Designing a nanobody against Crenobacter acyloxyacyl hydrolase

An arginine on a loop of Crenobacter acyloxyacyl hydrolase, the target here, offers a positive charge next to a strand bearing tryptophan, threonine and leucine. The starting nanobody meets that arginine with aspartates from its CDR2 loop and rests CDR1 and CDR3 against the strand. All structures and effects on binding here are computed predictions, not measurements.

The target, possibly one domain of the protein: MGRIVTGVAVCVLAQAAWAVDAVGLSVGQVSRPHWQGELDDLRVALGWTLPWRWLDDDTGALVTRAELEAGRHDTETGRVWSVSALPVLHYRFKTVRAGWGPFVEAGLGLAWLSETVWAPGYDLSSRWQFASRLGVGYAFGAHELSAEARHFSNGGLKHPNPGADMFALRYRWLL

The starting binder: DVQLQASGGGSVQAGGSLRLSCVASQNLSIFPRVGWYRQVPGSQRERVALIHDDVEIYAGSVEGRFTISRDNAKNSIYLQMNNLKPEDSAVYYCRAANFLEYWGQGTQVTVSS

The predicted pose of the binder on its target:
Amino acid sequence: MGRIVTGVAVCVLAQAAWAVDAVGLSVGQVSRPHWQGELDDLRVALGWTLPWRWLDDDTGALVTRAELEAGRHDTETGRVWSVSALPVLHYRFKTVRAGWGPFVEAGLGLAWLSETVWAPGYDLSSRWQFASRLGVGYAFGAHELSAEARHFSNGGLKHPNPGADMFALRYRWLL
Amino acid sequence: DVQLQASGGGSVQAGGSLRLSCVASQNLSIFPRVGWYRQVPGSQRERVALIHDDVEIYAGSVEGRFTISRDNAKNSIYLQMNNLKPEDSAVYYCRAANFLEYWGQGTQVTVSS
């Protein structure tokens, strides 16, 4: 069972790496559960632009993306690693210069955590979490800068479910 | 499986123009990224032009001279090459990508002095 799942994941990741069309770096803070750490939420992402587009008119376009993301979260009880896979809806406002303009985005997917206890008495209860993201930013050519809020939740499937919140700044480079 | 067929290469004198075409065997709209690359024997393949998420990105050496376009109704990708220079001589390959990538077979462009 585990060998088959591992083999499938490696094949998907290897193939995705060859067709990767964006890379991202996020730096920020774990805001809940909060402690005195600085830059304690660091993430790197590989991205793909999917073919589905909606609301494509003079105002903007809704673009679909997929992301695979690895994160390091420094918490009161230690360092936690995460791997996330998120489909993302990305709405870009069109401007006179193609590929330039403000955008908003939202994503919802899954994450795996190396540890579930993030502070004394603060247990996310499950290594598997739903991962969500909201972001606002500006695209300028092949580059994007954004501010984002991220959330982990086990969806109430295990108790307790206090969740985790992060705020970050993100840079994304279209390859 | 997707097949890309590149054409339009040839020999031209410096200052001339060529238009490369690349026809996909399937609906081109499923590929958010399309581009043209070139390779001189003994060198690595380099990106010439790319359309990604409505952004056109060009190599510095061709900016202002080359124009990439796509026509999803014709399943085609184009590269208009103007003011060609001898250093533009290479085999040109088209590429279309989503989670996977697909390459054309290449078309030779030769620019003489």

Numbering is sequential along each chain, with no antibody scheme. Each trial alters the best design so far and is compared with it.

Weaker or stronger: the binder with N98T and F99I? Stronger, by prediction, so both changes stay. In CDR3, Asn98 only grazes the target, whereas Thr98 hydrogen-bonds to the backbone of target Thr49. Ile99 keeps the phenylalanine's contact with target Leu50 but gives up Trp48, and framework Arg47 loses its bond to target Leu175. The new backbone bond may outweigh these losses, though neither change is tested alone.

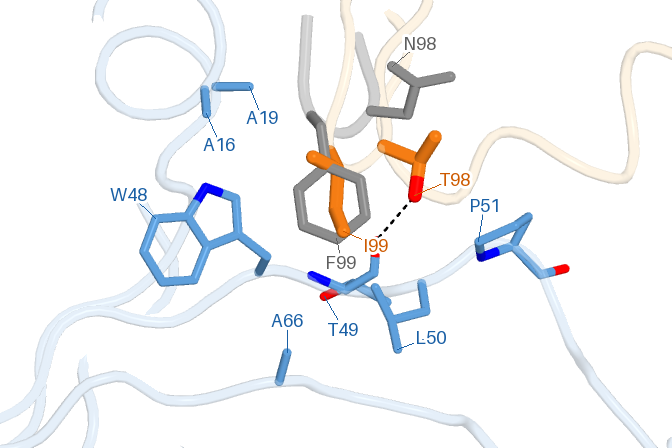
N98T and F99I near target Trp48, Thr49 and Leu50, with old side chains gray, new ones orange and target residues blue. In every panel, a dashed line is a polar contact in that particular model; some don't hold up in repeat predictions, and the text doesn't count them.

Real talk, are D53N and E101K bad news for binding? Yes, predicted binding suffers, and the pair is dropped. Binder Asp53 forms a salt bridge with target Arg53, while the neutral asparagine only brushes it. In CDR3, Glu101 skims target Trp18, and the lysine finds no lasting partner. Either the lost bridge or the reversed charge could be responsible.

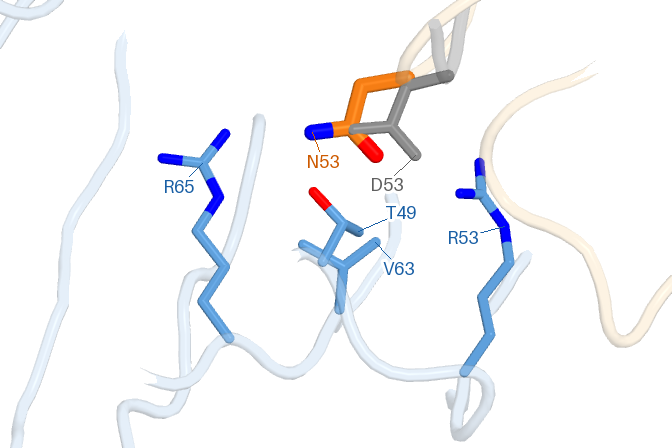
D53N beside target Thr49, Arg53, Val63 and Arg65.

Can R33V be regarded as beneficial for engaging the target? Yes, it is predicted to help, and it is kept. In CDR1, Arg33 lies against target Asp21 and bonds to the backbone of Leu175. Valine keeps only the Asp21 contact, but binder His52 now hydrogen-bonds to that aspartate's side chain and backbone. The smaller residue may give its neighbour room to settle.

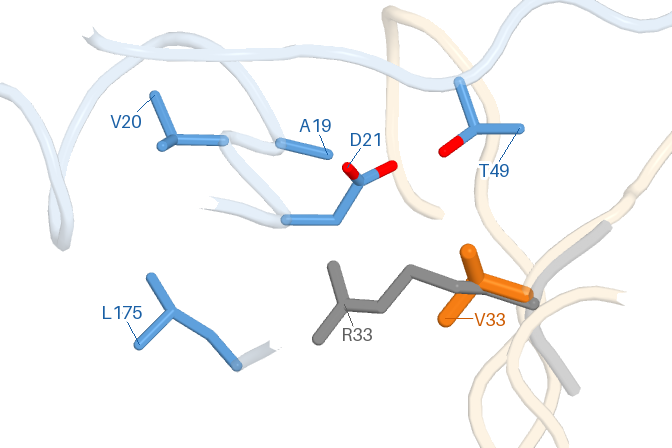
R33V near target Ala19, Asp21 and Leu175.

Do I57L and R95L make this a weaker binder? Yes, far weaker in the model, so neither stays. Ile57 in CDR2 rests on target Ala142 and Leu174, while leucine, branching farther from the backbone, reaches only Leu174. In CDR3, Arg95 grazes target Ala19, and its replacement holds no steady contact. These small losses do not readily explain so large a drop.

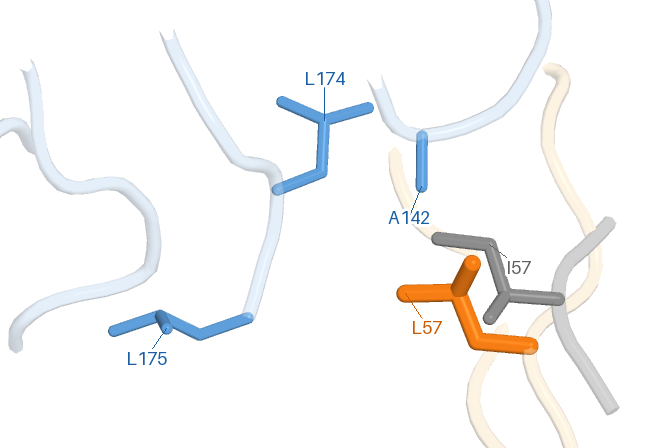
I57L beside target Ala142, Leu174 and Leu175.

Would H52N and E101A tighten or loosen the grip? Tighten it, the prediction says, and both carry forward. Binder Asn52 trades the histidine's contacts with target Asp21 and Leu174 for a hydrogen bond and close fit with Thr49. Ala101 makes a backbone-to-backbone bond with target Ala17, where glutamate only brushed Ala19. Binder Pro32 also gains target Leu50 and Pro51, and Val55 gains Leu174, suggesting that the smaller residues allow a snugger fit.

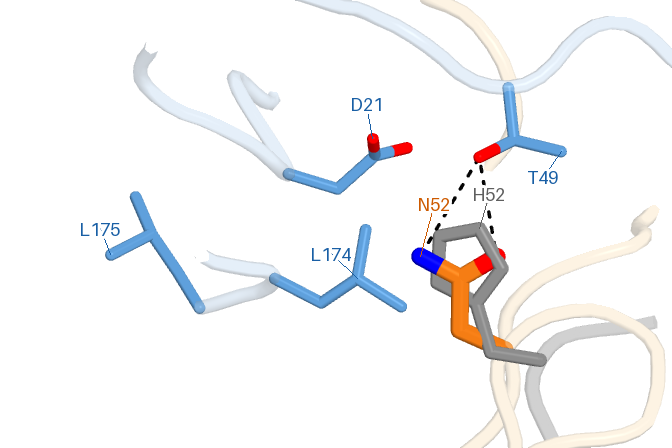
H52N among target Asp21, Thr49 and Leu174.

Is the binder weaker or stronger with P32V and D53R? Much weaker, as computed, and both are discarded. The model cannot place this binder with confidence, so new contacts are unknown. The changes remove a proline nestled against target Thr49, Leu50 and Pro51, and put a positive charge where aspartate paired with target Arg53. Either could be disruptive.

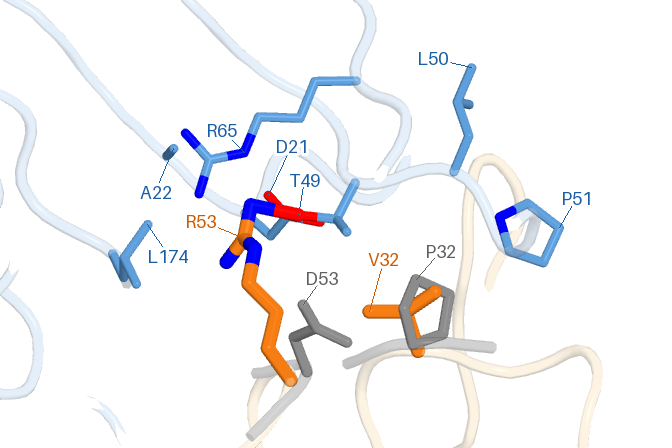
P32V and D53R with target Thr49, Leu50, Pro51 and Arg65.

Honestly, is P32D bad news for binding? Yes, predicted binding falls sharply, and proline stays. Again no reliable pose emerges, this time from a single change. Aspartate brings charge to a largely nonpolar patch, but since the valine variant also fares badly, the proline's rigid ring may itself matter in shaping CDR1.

...

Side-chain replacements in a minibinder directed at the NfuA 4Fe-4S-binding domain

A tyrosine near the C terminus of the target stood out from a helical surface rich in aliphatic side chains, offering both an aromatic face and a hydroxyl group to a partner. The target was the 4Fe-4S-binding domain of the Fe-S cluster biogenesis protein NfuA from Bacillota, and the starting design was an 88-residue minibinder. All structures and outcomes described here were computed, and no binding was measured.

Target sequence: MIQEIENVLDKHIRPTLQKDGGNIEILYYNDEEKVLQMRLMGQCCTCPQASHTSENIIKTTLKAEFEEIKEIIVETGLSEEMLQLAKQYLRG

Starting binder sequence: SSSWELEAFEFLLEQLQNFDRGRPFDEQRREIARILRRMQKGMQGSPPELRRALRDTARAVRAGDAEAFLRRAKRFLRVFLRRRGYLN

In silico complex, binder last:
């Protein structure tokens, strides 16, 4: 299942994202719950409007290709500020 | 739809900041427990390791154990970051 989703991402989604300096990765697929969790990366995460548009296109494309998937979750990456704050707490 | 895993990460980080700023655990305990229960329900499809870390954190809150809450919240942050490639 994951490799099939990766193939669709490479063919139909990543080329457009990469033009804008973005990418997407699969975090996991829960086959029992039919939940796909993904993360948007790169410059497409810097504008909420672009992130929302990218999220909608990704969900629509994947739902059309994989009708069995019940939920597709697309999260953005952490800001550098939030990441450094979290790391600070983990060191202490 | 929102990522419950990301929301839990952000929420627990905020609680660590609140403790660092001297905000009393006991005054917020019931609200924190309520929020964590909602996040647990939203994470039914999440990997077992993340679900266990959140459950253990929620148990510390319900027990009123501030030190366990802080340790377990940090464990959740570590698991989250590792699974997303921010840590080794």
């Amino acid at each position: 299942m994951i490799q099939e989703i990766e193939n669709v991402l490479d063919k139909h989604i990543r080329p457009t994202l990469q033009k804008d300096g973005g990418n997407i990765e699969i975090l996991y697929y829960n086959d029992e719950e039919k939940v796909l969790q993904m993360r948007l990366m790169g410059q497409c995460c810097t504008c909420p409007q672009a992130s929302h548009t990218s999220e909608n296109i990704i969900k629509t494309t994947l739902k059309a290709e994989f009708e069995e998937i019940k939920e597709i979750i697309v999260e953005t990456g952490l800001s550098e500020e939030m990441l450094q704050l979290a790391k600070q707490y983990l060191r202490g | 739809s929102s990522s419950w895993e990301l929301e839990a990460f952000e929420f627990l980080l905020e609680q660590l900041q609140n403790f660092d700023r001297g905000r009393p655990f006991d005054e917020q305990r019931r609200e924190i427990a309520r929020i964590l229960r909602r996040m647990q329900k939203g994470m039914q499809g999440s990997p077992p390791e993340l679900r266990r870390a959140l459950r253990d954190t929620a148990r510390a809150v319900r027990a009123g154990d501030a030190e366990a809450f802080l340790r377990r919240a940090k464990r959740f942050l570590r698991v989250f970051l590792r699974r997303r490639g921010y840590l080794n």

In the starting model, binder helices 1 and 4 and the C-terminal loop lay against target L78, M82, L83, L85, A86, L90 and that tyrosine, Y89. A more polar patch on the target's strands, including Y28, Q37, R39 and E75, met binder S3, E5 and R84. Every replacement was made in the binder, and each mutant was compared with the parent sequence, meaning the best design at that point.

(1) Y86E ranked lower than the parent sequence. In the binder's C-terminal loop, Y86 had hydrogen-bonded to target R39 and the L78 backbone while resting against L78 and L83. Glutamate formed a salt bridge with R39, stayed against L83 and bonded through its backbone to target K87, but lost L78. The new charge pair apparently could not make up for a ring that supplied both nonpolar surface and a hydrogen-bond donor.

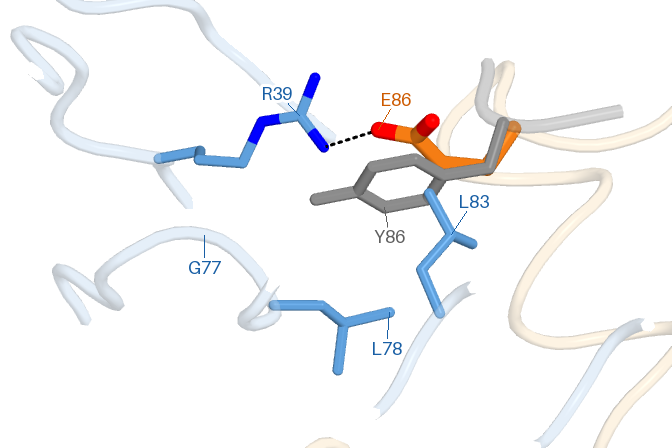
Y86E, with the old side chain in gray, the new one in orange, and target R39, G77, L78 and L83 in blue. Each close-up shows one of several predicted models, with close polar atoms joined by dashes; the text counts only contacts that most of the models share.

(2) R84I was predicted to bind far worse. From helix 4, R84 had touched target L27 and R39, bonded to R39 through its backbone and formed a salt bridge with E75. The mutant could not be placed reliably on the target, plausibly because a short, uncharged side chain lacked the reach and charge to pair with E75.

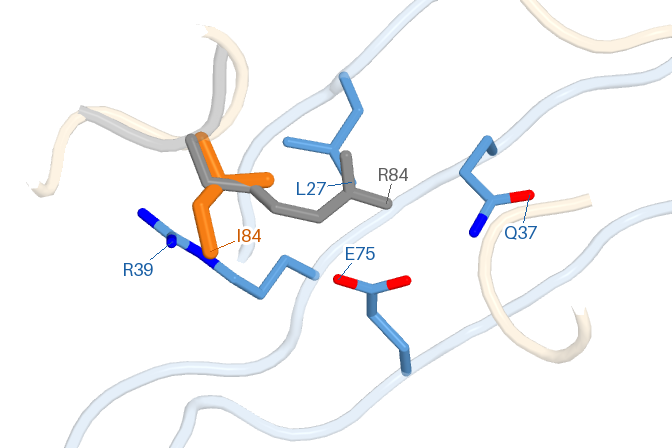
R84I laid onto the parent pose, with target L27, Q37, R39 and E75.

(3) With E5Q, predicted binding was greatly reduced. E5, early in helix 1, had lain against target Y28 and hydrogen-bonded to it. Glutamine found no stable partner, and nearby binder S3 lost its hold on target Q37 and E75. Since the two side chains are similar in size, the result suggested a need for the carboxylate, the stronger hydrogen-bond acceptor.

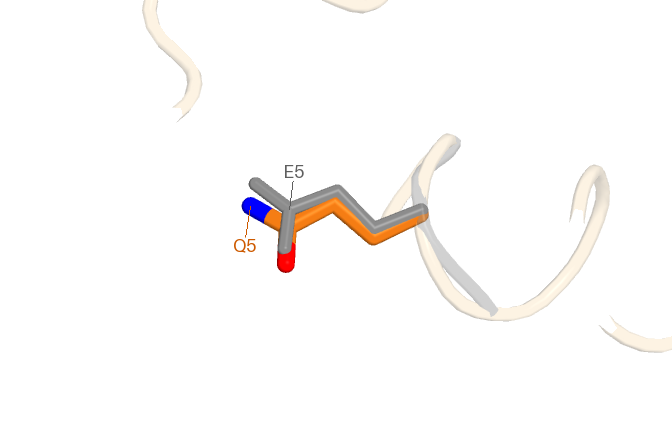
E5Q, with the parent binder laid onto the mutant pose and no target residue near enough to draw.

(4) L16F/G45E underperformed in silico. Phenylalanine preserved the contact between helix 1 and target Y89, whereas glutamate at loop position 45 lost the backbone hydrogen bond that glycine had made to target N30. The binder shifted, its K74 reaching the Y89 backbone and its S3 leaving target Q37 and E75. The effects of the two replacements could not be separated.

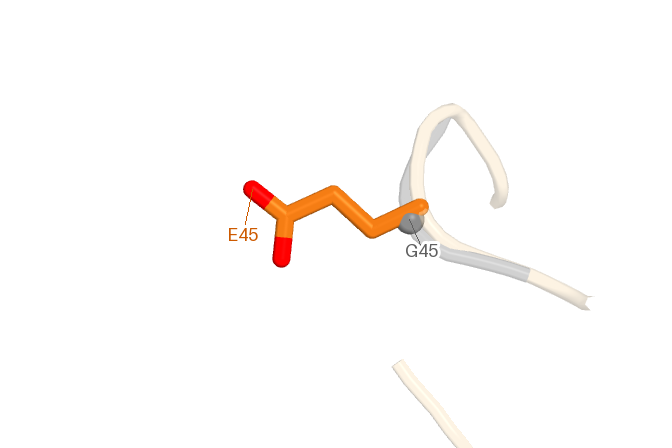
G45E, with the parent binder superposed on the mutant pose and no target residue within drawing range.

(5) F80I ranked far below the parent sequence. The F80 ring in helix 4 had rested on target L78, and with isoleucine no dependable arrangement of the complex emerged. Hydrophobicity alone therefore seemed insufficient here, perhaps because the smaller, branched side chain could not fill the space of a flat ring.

■ Exercise details
Leave the pictures out, and transcribe exactly the lines above starting at the one that contains "Real talk, are" and ending at the one that contains "P32V and D53R with".

■ Reply
Real talk, are D53N and E101K bad news for binding? Yes, predicted binding suffers, and the pair is dropped. Binder Asp53 forms a salt bridge with target Arg53, while the neutral asparagine only brushes it. In CDR3, Glu101 skims target Trp18, and the lysine finds no lasting partner. Either the lost bridge or the reversed charge could be responsible.

D53N beside target Thr49, Arg53, Val63 and Arg65.

Can R33V be regarded as beneficial for engaging the target? Yes, it is predicted to help, and it is kept. In CDR1, Arg33 lies against target Asp21 and bonds to the backbone of Leu175. Valine keeps only the Asp21 contact, but binder His52 now hydrogen-bonds to that aspartate's side chain and backbone. The smaller residue may give its neighbour room to settle.

R33V near target Ala19, Asp21 and Leu175.

Do I57L and R95L make this a weaker binder? Yes, far weaker in the model, so neither stays. Ile57 in CDR2 rests on target Ala142 and Leu174, while leucine, branching farther from the backbone, reaches only Leu174. In CDR3, Arg95 grazes target Ala19, and its replacement holds no steady contact. These small losses do not readily explain so large a drop.

I57L beside target Ala142, Leu174 and Leu175.

Would H52N and E101A tighten or loosen the grip? Tighten it, the prediction says, and both carry forward. Binder Asn52 trades the histidine's contacts with target Asp21 and Leu174 for a hydrogen bond and close fit with Thr49. Ala101 makes a backbone-to-backbone bond with target Ala17, where glutamate only brushed Ala19. Binder Pro32 also gains target Leu50 and Pro51, and Val55 gains Leu174, suggesting that the smaller residues allow a snugger fit.

H52N among target Asp21, Thr49 and Leu174.

Is the binder weaker or stronger with P32V and D53R? Much weaker, as computed, and both are discarded. The model cannot place this binder with confidence, so new contacts are unknown. The changes remove a proline nestled against target Thr49, Leu50 and Pro51, and put a positive charge where aspartate paired with target Arg53. Either could be disruptive.

P32V and D53R with target Thr49, Leu50, Pro51 and Arg65.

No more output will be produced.